数年前,面对特利科大坝的建设及其随后引发的小田纳西河谷的洪灾,印第安人切罗基部族爆发了剧烈的抗议。他们的很多反对意见是来自对破坏其文化遗产的威胁的反应。一位采集河谷药用植物的药师叫阿莫尼塔·塞阔雅(Ammoneta Sequoyah)解释说,他的族人相信,一个人入土为安时他的一切知识也会化入尘土。因此,淹没掉河谷或者掘开那里的印第安人坟墓,就会破坏“长眠于地下的族人的知识和信仰”(Sequoyah v. Tannessee Valley Authority,1980)。这些行为也会损坏他们所传授下来的东西。
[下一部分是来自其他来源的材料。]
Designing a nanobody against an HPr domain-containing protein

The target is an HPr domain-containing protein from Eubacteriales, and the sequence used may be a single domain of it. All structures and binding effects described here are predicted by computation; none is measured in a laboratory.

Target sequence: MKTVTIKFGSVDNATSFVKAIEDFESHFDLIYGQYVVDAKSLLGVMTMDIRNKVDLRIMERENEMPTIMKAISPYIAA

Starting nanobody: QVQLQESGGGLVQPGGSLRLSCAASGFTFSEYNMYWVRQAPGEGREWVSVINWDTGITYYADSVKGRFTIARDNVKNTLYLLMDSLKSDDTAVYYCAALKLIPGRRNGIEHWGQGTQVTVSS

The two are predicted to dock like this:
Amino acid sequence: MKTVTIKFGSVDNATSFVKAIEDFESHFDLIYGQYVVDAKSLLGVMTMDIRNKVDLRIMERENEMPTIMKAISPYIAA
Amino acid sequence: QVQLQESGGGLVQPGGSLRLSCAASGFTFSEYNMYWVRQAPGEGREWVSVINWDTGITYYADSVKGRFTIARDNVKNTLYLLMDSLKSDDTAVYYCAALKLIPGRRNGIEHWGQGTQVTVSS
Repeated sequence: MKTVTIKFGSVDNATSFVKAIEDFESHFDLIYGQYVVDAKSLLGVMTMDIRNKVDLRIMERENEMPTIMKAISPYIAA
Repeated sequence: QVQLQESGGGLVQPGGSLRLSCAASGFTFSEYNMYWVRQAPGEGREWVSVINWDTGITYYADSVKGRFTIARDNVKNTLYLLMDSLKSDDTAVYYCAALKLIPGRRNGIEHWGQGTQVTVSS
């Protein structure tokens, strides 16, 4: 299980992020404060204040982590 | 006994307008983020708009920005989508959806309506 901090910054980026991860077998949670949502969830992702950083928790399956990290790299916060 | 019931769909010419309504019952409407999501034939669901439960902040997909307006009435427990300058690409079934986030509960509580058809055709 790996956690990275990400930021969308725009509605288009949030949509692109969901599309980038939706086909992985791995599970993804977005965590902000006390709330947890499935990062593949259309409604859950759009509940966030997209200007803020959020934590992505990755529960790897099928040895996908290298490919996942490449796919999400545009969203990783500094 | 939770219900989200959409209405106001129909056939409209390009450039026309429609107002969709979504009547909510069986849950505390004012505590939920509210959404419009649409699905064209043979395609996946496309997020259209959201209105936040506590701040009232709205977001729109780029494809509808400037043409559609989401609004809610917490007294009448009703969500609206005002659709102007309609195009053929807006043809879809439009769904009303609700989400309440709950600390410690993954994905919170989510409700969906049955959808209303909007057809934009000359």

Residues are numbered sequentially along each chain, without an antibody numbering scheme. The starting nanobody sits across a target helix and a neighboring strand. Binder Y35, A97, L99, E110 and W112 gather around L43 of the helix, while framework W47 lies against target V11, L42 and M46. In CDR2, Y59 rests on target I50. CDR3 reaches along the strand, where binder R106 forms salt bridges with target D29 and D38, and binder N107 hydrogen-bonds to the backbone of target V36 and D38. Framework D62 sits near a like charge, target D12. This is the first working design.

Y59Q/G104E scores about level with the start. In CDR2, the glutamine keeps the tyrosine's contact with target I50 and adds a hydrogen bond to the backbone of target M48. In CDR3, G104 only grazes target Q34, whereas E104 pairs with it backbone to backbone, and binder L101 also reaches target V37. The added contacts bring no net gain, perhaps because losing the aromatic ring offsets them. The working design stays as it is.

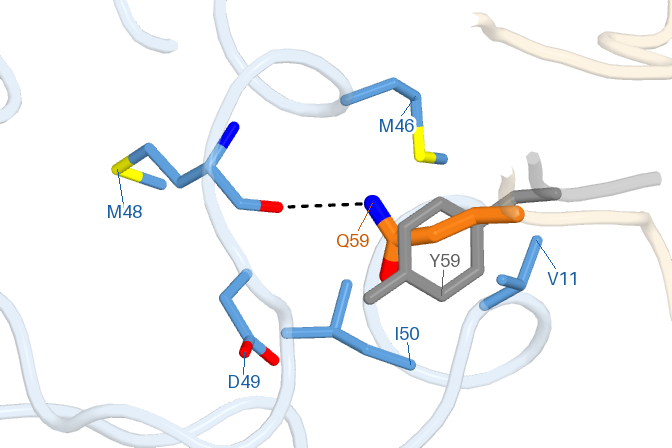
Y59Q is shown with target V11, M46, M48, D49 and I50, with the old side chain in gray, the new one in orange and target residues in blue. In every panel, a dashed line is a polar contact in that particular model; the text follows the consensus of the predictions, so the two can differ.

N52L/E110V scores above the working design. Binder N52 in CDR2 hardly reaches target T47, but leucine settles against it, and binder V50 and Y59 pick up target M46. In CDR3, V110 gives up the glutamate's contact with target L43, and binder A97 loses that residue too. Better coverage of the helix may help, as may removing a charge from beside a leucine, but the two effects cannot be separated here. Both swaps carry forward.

他相信,其结果,如果河谷被淹没,其结果是,他将失去医药知识。
知识和土地二者密切缠绕在一起是本土部族人广泛共有的信仰,它是自然世界乃是活生生的、充满精神的信仰的附属部分。让我们审思一下爱丽丝·贝纳丽那位迪安(Dine)妇女,她表示她搬离大山是不可思议的事,她解释说,如果接受建议迁到变更的地址,植物和动物都不认识她,而她也不了解他们。她说道:“如果我们到陌生的地方奉献祭品,那么神灵就不认识我们。我们也将不知道神灵的属山或者意义。我们不认识土地,土地也不认识我们”(in Jenny Manybeads et al. 1989,p. 248)。的确,对有些本土语言,像位置(relocation)等的术语,从字面上是不可思议的。找不到任何与其对应的语词;无法通过已知的任何概念把握。
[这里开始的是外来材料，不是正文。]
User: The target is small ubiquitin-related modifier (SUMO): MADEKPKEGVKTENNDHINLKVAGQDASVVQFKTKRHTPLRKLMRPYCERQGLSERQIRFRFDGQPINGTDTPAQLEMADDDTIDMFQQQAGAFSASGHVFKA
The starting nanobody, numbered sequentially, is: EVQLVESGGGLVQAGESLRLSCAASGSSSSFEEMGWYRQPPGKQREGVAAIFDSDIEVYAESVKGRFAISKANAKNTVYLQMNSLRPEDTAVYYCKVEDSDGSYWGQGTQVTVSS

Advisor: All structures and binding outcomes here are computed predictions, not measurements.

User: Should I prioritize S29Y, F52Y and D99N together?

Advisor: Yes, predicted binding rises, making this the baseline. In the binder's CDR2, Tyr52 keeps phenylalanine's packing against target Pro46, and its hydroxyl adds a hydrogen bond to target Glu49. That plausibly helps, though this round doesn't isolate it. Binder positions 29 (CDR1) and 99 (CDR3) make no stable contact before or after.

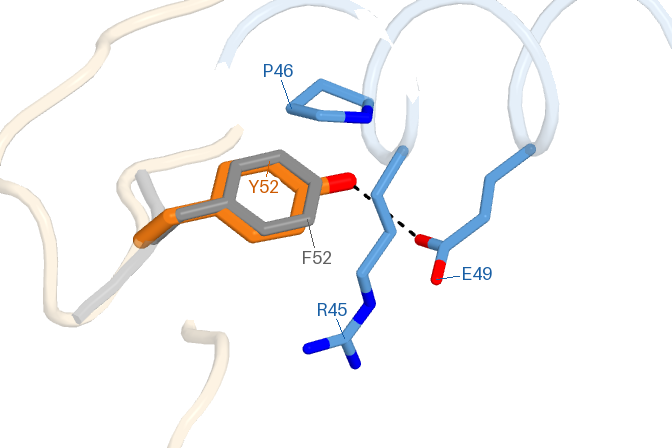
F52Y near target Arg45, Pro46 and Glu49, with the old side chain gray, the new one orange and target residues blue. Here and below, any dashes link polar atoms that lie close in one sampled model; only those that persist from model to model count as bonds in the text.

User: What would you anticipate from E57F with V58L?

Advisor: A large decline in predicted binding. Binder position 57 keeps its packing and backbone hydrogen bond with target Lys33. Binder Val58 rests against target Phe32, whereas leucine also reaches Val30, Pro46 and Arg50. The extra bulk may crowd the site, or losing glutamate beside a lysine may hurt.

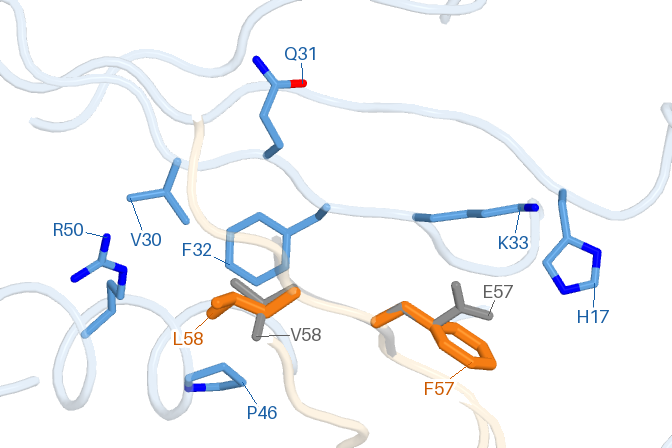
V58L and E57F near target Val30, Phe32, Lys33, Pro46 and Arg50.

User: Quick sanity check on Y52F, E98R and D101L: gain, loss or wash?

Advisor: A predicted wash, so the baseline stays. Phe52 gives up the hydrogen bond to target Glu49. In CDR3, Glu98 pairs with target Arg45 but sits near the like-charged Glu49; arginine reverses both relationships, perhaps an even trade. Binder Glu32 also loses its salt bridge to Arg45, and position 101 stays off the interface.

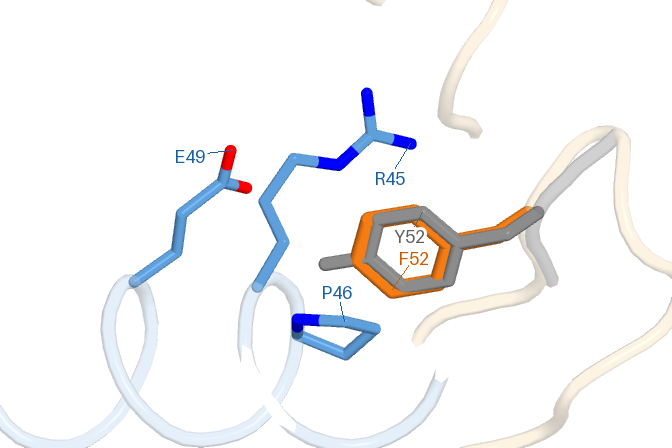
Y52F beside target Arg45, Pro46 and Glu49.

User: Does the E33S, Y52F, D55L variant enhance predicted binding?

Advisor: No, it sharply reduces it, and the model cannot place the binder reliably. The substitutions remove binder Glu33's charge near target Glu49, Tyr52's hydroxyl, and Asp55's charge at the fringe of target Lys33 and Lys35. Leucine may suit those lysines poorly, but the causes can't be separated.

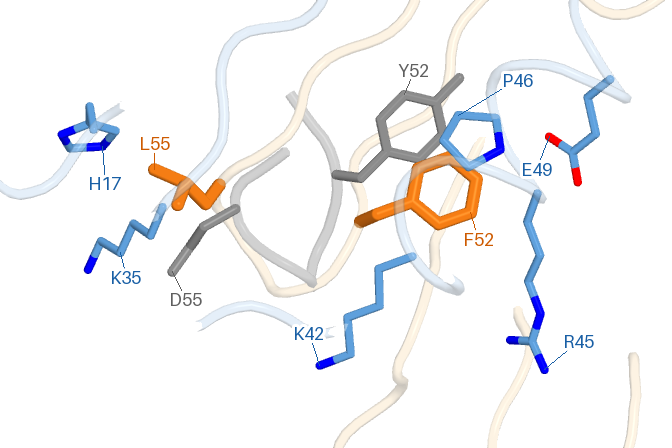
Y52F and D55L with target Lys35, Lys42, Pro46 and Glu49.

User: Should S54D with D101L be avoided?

在本土人和西方知识系统中,知识以不同方式附着语自然世界;知识的迁移传播也受自然牵制。阿莫尼塔·塞阔雅认识到,如果河谷被淹没,那么不只是医用植物本身,就连他的医药知识也都将会遗失。这种知识是其部族的文化遗产和责任所在。他还认识到,归土之后这种知识会伴随他一起归于埋葬他的土地,知识会继续供给那些该土地上生活的人们。对于完全委身于传存在西方哲学和科学中的某种主流信念,例如“自然知识终究是显明的、可以剥离于自然的”和“我们所知道的都是有关实在的命题”——等的人们,这或许显得新奇古怪。将这样的信念和塞阔雅的信念两相对照,我们从中可以获得的一点认识可以这么说:西方有关自然的科学和知识是表象的(representational);而以塞阔雅和贝纳丽的解释为典型的话,则本土人有关自然世界的科学和知识就是在场的(presentational)。关于本土人的科学和知识的持存、传递及其可能性,最至关重要的是有赖于自然世界的在场,有赖于其呈现的体验的类别。
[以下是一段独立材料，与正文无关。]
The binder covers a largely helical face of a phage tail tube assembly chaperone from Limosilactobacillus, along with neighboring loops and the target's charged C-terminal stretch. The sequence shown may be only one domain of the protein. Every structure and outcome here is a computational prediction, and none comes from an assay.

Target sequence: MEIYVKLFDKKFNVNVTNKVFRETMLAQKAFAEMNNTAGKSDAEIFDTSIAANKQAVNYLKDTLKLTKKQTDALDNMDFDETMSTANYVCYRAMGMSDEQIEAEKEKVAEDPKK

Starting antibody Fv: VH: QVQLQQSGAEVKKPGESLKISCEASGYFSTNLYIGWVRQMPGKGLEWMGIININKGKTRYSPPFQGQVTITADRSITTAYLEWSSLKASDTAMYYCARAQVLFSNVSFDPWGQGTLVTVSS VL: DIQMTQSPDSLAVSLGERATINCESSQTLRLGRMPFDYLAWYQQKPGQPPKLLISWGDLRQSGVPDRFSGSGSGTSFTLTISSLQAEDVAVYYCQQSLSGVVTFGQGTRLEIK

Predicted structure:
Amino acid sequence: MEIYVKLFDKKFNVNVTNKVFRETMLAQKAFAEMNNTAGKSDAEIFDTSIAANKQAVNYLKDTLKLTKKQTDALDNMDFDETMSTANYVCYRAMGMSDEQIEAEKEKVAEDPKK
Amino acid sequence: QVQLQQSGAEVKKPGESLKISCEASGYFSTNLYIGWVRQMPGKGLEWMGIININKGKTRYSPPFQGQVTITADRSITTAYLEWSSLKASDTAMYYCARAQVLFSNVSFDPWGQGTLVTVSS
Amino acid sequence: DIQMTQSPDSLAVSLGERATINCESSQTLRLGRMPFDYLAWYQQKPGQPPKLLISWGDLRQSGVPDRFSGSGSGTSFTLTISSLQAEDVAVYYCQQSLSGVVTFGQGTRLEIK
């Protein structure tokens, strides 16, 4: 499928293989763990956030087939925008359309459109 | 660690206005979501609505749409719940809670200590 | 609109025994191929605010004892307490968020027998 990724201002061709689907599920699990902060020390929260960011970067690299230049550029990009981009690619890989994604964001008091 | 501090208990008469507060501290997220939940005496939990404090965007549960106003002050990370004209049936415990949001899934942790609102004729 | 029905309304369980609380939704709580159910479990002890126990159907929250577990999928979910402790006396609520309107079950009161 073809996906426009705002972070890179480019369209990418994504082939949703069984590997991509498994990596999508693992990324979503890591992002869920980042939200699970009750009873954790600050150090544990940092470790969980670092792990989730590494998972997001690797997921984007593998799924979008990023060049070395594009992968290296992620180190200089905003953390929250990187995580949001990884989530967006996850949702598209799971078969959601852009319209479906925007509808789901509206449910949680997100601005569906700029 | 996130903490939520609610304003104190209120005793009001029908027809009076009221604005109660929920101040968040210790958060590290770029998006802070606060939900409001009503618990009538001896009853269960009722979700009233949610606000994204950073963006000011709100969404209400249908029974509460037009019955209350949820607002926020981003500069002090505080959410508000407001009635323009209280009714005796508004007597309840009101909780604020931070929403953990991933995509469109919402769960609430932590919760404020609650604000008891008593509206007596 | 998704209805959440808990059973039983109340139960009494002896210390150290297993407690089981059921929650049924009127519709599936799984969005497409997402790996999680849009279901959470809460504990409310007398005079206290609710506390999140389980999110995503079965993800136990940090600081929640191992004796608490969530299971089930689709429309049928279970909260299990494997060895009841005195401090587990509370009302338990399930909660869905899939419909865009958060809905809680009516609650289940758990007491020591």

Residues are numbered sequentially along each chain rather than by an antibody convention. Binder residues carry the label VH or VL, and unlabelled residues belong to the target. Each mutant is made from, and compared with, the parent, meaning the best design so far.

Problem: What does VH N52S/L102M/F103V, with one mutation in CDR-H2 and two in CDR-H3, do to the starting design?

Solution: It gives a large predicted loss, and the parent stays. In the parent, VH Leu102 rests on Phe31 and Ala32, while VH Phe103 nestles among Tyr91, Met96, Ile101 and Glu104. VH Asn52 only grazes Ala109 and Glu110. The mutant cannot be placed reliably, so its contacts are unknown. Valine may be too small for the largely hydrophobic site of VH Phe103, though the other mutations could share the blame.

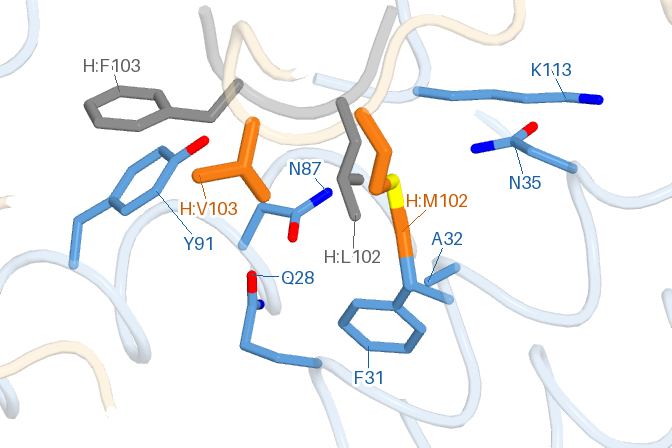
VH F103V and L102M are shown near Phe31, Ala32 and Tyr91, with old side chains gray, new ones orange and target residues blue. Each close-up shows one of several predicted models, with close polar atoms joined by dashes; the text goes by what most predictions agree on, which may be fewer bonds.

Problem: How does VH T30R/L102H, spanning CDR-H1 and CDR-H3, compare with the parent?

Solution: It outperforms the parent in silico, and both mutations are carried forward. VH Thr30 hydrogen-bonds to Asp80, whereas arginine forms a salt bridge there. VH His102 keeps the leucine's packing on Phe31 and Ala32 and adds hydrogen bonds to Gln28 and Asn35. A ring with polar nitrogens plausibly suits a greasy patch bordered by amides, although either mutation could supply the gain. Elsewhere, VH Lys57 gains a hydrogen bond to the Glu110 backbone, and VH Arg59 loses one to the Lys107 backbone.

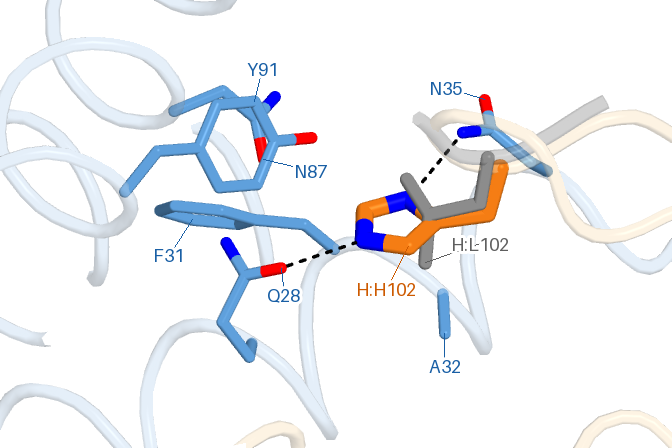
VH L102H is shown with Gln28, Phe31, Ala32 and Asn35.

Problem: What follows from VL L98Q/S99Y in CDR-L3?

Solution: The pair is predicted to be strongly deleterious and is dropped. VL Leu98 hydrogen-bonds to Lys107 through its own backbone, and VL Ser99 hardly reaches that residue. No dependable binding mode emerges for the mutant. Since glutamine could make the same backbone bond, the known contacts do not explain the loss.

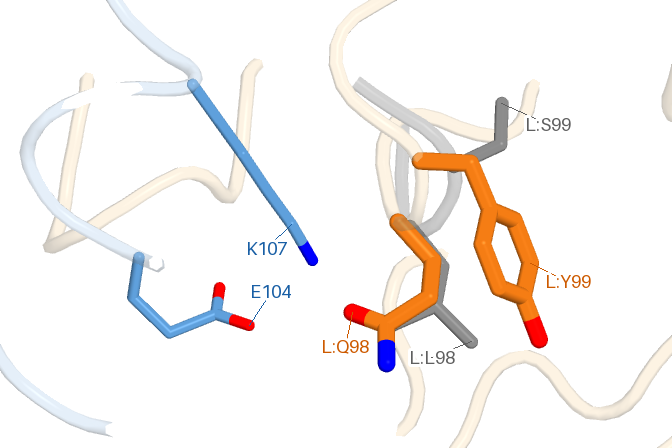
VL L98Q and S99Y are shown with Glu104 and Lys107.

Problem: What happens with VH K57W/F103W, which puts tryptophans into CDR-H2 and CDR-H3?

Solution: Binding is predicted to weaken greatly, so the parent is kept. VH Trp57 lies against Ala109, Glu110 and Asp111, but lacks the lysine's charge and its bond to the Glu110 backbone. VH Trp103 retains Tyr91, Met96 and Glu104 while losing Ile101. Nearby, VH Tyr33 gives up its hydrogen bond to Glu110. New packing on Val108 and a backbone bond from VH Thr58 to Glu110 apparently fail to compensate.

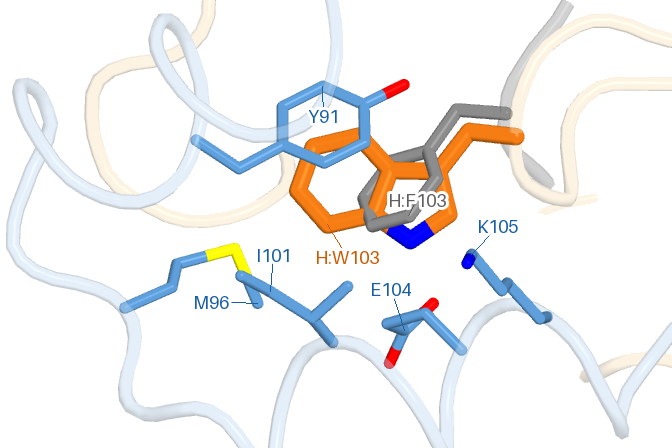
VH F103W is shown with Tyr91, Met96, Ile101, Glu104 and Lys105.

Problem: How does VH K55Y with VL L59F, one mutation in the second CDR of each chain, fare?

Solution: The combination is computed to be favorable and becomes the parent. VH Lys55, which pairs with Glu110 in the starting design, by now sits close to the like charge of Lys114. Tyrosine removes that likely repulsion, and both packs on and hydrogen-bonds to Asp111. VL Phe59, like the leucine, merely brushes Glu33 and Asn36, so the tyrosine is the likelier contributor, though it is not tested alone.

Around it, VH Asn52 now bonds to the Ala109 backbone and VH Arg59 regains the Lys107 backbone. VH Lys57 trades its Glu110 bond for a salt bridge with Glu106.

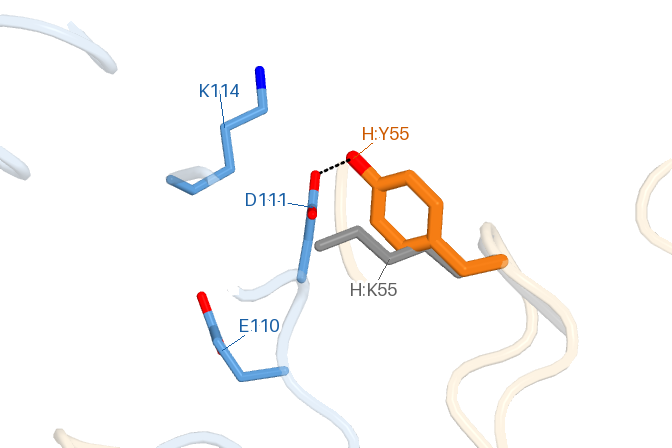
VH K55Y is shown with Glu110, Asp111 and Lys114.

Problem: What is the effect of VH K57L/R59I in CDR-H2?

关于这个对照我们有必要费点笔墨,因为塞阔雅和贝纳丽的话与我们关系重大。从具体的政治斗争的语境看,他们的言论基本上不被看成是哲学评论或者有关其部族文化的环境伦理学见识。我们也不应该那样看待他们的说法。它们属于政治较量的一部分。本文借助反思它们而做到了首尾呼应。其中的语词属于许多不同的部族。如果他们就个别问题要表达同样的论调,最好是这样表示:“我们是这块土地上的本土人……自然世界是我们的兄弟同胞……记住:只要我们存在你们就将存在,但是我们的末日也意味着你们的消亡。”(Oren Lyons, quoTED in Dooling and Smith 1989, p. 274)。为什么会这样?何以这样?认可其如此一般的意义所在,正是本文要做的工作。
归属和谱系的纽带
我周遭的一切都是我的祖先
我的后代
我要发挥连接的作用
让他们永在
(林达·霍根,Linda Hogan)
本土人对自然世界担当的责任感,建立人与非人类世界之间关系或者依附性的理解的基础之上,这一点最好放在原初的谱系学的背景下把握。各种谱系关系设定了起源的故事。它们让某个人、某个民族知道,他们是从哪里来的、又是来自何地。在讲述中展现祖先和后代是怎样共同经历某种持续的、不断展开的历史的过程,就这个意义来说,谱系自始至终是连接在一起的。严格而论,它们陈述了变化的概略和家系的绵延,包括在整个历史中它们是怎样互相出入而产生分支的。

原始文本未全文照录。